• Task: Begin at the line containing "Together, these mutations" and end at the final line of the entries. Please reproduce those lines exactly.

Dataset records
--------
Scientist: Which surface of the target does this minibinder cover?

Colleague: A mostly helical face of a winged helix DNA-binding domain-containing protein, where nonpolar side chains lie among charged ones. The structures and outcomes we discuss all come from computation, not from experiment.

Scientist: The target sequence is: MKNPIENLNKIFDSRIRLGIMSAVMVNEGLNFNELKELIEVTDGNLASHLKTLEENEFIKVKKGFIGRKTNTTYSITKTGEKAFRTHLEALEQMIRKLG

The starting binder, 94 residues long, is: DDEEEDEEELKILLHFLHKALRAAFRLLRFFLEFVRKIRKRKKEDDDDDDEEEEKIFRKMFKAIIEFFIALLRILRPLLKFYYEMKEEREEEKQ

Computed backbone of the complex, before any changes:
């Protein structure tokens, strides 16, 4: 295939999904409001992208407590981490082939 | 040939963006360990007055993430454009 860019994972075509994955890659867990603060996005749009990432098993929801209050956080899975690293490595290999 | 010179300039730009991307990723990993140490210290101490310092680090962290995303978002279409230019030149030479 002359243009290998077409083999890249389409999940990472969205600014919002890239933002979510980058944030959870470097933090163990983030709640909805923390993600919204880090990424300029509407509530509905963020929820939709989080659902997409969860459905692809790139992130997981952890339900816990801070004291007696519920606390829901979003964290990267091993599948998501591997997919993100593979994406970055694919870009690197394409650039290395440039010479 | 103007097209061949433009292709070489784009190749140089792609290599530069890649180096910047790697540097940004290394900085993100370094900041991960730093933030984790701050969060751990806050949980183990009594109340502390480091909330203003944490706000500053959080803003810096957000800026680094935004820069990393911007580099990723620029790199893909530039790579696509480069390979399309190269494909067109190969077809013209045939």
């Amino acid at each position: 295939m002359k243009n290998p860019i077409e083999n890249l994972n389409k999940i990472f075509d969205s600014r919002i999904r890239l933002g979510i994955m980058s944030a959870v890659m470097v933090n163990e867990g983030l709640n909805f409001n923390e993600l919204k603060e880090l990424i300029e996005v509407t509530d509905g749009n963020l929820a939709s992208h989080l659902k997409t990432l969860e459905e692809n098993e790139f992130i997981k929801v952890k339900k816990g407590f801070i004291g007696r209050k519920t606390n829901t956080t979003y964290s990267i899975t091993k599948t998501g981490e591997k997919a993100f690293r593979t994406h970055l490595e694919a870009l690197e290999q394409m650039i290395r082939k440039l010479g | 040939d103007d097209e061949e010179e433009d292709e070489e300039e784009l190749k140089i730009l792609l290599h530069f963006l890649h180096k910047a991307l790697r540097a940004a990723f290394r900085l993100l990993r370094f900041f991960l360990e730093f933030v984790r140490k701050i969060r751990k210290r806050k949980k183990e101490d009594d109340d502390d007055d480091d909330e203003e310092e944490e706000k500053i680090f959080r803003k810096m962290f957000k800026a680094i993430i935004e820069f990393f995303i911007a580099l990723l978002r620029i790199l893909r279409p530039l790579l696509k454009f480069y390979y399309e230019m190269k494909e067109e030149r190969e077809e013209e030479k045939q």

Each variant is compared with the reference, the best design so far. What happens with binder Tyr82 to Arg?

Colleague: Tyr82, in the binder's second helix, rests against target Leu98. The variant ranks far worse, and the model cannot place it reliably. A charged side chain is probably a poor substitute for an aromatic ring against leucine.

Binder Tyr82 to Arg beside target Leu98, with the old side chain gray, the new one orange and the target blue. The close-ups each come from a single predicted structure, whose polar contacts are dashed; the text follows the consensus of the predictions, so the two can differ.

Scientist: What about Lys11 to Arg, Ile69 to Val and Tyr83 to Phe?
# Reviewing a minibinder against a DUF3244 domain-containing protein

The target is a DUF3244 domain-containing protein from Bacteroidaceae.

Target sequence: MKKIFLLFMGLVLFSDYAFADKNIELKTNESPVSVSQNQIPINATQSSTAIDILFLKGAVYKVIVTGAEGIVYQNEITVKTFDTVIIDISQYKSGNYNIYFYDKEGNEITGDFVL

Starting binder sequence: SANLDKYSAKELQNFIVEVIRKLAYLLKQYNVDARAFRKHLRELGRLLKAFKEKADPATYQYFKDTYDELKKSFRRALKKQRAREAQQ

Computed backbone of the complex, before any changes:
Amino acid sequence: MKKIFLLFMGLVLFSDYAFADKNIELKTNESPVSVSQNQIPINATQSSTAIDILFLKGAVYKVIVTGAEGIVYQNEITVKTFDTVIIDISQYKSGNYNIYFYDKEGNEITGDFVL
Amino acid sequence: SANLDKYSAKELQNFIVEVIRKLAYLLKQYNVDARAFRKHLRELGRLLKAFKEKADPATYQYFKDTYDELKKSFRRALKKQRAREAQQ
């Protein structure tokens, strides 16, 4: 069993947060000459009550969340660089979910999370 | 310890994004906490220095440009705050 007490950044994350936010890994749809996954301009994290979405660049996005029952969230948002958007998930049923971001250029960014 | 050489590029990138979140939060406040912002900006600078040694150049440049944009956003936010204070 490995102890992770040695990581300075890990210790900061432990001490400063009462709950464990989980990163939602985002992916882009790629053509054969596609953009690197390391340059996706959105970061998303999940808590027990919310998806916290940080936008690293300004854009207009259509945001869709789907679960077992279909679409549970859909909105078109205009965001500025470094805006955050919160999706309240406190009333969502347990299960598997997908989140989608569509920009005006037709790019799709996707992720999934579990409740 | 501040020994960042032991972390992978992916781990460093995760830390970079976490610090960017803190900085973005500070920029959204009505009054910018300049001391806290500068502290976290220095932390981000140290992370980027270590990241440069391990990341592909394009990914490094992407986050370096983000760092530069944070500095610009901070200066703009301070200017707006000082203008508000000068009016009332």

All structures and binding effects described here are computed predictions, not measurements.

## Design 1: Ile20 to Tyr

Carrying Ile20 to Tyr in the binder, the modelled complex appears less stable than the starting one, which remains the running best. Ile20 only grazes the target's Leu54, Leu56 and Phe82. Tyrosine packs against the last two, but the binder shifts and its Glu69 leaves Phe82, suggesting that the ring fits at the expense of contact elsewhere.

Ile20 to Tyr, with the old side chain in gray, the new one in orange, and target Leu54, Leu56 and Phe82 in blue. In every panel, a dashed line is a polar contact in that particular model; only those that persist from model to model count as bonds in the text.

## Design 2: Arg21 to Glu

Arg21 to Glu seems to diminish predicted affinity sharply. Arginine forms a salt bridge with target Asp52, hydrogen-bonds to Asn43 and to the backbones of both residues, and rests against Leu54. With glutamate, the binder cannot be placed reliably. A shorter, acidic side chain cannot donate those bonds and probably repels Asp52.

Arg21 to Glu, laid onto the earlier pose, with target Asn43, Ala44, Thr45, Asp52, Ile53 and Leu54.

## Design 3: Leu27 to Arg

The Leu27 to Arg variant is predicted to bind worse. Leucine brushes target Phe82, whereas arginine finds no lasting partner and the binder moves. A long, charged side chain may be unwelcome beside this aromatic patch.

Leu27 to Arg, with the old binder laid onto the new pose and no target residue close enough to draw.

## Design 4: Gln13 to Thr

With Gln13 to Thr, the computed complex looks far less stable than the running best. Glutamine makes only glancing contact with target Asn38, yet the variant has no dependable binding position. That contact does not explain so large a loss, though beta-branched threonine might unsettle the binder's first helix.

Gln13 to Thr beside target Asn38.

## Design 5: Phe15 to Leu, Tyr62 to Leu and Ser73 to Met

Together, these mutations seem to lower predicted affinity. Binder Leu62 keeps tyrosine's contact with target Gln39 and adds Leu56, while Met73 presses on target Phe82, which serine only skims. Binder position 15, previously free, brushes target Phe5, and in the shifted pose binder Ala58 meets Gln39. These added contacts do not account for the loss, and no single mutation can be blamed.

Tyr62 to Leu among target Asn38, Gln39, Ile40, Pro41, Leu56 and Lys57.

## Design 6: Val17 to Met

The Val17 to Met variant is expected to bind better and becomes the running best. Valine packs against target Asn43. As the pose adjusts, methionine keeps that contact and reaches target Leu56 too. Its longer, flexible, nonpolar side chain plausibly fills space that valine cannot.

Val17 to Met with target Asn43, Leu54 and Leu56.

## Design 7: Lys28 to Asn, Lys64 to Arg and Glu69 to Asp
--------
• Output of the exercise:
Together, these mutations seem to lower predicted affinity. Binder Leu62 keeps tyrosine's contact with target Gln39 and adds Leu56, while Met73 presses on target Phe82, which serine only skims. Binder position 15, previously free, brushes target Phe5, and in the shifted pose binder Ala58 meets Gln39. These added contacts do not account for the loss, and no single mutation can be blamed.

Tyr62 to Leu among target Asn38, Gln39, Ile40, Pro41, Leu56 and Lys57.

## Design 6: Val17 to Met

The Val17 to Met variant is expected to bind better and becomes the running best. Valine packs against target Asn43. As the pose adjusts, methionine keeps that contact and reaches target Leu56 too. Its longer, flexible, nonpolar side chain plausibly fills space that valine cannot.

Val17 to Met with target Asn43, Leu54 and Leu56.

## Design 7: Lys28 to Asn, Lys64 to Arg and Glu69 to Asp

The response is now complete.